_Data listing_.
------------------------------
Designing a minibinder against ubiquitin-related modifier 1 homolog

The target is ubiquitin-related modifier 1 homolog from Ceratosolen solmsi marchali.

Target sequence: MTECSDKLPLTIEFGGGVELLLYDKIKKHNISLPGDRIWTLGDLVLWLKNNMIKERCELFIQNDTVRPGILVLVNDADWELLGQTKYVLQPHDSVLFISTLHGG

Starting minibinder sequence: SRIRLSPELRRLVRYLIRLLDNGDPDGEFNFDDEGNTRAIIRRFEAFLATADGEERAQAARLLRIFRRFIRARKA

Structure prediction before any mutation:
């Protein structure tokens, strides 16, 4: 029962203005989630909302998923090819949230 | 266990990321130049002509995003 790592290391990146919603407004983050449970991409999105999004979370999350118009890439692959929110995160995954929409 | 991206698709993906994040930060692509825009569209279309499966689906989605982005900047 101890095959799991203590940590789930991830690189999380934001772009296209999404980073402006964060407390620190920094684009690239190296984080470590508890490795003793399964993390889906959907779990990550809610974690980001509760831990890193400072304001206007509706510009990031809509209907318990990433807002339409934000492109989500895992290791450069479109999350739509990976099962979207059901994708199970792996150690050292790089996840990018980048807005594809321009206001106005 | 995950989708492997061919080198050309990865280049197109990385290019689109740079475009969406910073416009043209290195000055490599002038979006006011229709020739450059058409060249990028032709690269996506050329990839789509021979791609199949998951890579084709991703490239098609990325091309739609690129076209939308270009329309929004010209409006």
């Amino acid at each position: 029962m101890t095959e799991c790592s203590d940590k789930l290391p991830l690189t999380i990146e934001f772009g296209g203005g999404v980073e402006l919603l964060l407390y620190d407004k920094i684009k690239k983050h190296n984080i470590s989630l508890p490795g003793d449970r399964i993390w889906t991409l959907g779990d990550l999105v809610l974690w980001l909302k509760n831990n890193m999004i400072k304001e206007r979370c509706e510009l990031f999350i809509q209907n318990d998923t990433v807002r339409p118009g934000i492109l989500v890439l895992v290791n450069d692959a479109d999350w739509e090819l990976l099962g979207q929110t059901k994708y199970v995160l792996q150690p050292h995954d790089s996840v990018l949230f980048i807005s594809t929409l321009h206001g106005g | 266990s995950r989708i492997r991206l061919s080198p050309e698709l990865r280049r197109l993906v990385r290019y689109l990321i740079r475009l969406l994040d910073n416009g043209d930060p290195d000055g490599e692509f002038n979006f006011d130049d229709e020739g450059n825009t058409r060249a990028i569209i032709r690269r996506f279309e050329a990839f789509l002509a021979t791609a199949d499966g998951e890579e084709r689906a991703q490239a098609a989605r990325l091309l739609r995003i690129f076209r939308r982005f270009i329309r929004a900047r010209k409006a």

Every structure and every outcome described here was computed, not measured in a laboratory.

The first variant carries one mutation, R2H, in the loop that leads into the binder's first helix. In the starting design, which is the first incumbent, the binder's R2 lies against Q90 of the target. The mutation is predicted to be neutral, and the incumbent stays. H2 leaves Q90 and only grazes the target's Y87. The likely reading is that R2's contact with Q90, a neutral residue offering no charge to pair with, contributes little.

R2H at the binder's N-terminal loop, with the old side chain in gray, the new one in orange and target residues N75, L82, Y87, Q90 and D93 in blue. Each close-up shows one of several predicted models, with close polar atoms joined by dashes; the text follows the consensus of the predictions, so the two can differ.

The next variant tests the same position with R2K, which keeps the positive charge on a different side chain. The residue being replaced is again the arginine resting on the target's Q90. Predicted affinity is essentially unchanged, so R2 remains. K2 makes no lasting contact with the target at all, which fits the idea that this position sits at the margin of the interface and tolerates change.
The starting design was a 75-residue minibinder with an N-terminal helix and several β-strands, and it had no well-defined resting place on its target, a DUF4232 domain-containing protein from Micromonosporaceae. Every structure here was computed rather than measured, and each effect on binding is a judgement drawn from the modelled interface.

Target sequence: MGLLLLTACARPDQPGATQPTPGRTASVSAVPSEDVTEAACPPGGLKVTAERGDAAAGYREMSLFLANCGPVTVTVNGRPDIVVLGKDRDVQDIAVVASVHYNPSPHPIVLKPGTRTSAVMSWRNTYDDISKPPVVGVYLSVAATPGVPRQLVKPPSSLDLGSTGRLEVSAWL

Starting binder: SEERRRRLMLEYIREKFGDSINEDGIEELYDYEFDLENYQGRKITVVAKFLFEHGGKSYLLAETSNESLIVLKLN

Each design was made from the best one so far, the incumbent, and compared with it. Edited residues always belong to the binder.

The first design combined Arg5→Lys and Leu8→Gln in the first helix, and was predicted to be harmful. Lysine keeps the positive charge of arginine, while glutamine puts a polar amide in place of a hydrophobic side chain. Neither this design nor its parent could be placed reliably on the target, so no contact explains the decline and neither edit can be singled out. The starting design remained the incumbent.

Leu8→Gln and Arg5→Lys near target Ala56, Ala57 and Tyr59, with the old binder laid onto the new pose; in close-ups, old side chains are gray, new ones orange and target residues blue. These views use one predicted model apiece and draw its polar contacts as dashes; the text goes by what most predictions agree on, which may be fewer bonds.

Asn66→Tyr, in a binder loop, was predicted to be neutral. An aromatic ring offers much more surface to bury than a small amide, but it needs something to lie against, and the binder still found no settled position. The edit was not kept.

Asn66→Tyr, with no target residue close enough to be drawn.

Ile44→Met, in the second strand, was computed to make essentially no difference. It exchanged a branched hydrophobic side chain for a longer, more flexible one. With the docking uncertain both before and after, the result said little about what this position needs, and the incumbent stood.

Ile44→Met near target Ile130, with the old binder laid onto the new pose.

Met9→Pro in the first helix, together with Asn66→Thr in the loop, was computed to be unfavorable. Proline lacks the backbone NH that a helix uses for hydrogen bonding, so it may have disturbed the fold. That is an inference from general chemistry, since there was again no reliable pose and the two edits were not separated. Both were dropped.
------------------------------
_Aim of the exercise_.
Set down the entire material again, exactly as it stands.

_Written solution_.
Designing a minibinder against ubiquitin-related modifier 1 homolog

The target is ubiquitin-related modifier 1 homolog from Ceratosolen solmsi marchali.

Target sequence: MTECSDKLPLTIEFGGGVELLLYDKIKKHNISLPGDRIWTLGDLVLWLKNNMIKERCELFIQNDTVRPGILVLVNDADWELLGQTKYVLQPHDSVLFISTLHGG

Starting minibinder sequence: SRIRLSPELRRLVRYLIRLLDNGDPDGEFNFDDEGNTRAIIRRFEAFLATADGEERAQAARLLRIFRRFIRARKA

Structure prediction before any mutation:
């Protein structure tokens, strides 16, 4: 029962203005989630909302998923090819949230 | 266990990321130049002509995003 790592290391990146919603407004983050449970991409999105999004979370999350118009890439692959929110995160995954929409 | 991206698709993906994040930060692509825009569209279309499966689906989605982005900047 101890095959799991203590940590789930991830690189999380934001772009296209999404980073402006964060407390620190920094684009690239190296984080470590508890490795003793399964993390889906959907779990990550809610974690980001509760831990890193400072304001206007509706510009990031809509209907318990990433807002339409934000492109989500895992290791450069479109999350739509990976099962979207059901994708199970792996150690050292790089996840990018980048807005594809321009206001106005 | 995950989708492997061919080198050309990865280049197109990385290019689109740079475009969406910073416009043209290195000055490599002038979006006011229709020739450059058409060249990028032709690269996506050329990839789509021979791609199949998951890579084709991703490239098609990325091309739609690129076209939308270009329309929004010209409006």
């Amino acid at each position: 029962m101890t095959e799991c790592s203590d940590k789930l290391p991830l690189t999380i990146e934001f772009g296209g203005g999404v980073e402006l919603l964060l407390y620190d407004k920094i684009k690239k983050h190296n984080i470590s989630l508890p490795g003793d449970r399964i993390w889906t991409l959907g779990d990550l999105v809610l974690w980001l909302k509760n831990n890193m999004i400072k304001e206007r979370c509706e510009l990031f999350i809509q209907n318990d998923t990433v807002r339409p118009g934000i492109l989500v890439l895992v290791n450069d692959a479109d999350w739509e090819l990976l099962g979207q929110t059901k994708y199970v995160l792996q150690p050292h995954d790089s996840v990018l949230f980048i807005s594809t929409l321009h206001g106005g | 266990s995950r989708i492997r991206l061919s080198p050309e698709l990865r280049r197109l993906v990385r290019y689109l990321i740079r475009l969406l994040d910073n416009g043209d930060p290195d000055g490599e692509f002038n979006f006011d130049d229709e020739g450059n825009t058409r060249a990028i569209i032709r690269r996506f279309e050329a990839f789509l002509a021979t791609a199949d499966g998951e890579e084709r689906a991703q490239a098609a989605r990325l091309l739609r995003i690129f076209r939308r982005f270009i329309r929004a900047r010209k409006a």

Every structure and every outcome described here was computed, not measured in a laboratory.

The first variant carries one mutation, R2H, in the loop that leads into the binder's first helix. In the starting design, which is the first incumbent, the binder's R2 lies against Q90 of the target. The mutation is predicted to be neutral, and the incumbent stays. H2 leaves Q90 and only grazes the target's Y87. The likely reading is that R2's contact with Q90, a neutral residue offering no charge to pair with, contributes little.

R2H at the binder's N-terminal loop, with the old side chain in gray, the new one in orange and target residues N75, L82, Y87, Q90 and D93 in blue. Each close-up shows one of several predicted models, with close polar atoms joined by dashes; the text follows the consensus of the predictions, so the two can differ.

The next variant tests the same position with R2K, which keeps the positive charge on a different side chain. The residue being replaced is again the arginine resting on the target's Q90. Predicted affinity is essentially unchanged, so R2 remains. K2 makes no lasting contact with the target at all, which fits the idea that this position sits at the margin of the interface and tolerates change.
The starting design was a 75-residue minibinder with an N-terminal helix and several β-strands, and it had no well-defined resting place on its target, a DUF4232 domain-containing protein from Micromonosporaceae. Every structure here was computed rather than measured, and each effect on binding is a judgement drawn from the modelled interface.

Target sequence: MGLLLLTACARPDQPGATQPTPGRTASVSAVPSEDVTEAACPPGGLKVTAERGDAAAGYREMSLFLANCGPVTVTVNGRPDIVVLGKDRDVQDIAVVASVHYNPSPHPIVLKPGTRTSAVMSWRNTYDDISKPPVVGVYLSVAATPGVPRQLVKPPSSLDLGSTGRLEVSAWL

Starting binder: SEERRRRLMLEYIREKFGDSINEDGIEELYDYEFDLENYQGRKITVVAKFLFEHGGKSYLLAETSNESLIVLKLN

Each design was made from the best one so far, the incumbent, and compared with it. Edited residues always belong to the binder.

The first design combined Arg5→Lys and Leu8→Gln in the first helix, and was predicted to be harmful. Lysine keeps the positive charge of arginine, while glutamine puts a polar amide in place of a hydrophobic side chain. Neither this design nor its parent could be placed reliably on the target, so no contact explains the decline and neither edit can be singled out. The starting design remained the incumbent.

Leu8→Gln and Arg5→Lys near target Ala56, Ala57 and Tyr59, with the old binder laid onto the new pose; in close-ups, old side chains are gray, new ones orange and target residues blue. These views use one predicted model apiece and draw its polar contacts as dashes; the text goes by what most predictions agree on, which may be fewer bonds.

Asn66→Tyr, in a binder loop, was predicted to be neutral. An aromatic ring offers much more surface to bury than a small amide, but it needs something to lie against, and the binder still found no settled position. The edit was not kept.

Asn66→Tyr, with no target residue close enough to be drawn.

Ile44→Met, in the second strand, was computed to make essentially no difference. It exchanged a branched hydrophobic side chain for a longer, more flexible one. With the docking uncertain both before and after, the result said little about what this position needs, and the incumbent stood.

Ile44→Met near target Ile130, with the old binder laid onto the new pose.

Met9→Pro in the first helix, together with Asn66→Thr in the loop, was computed to be unfavorable. Proline lacks the backbone NH that a helix uses for hydrogen bonding, so it may have disturbed the fold. That is an inference from general chemistry, since there was again no reliable pose and the two edits were not separated. Both were dropped.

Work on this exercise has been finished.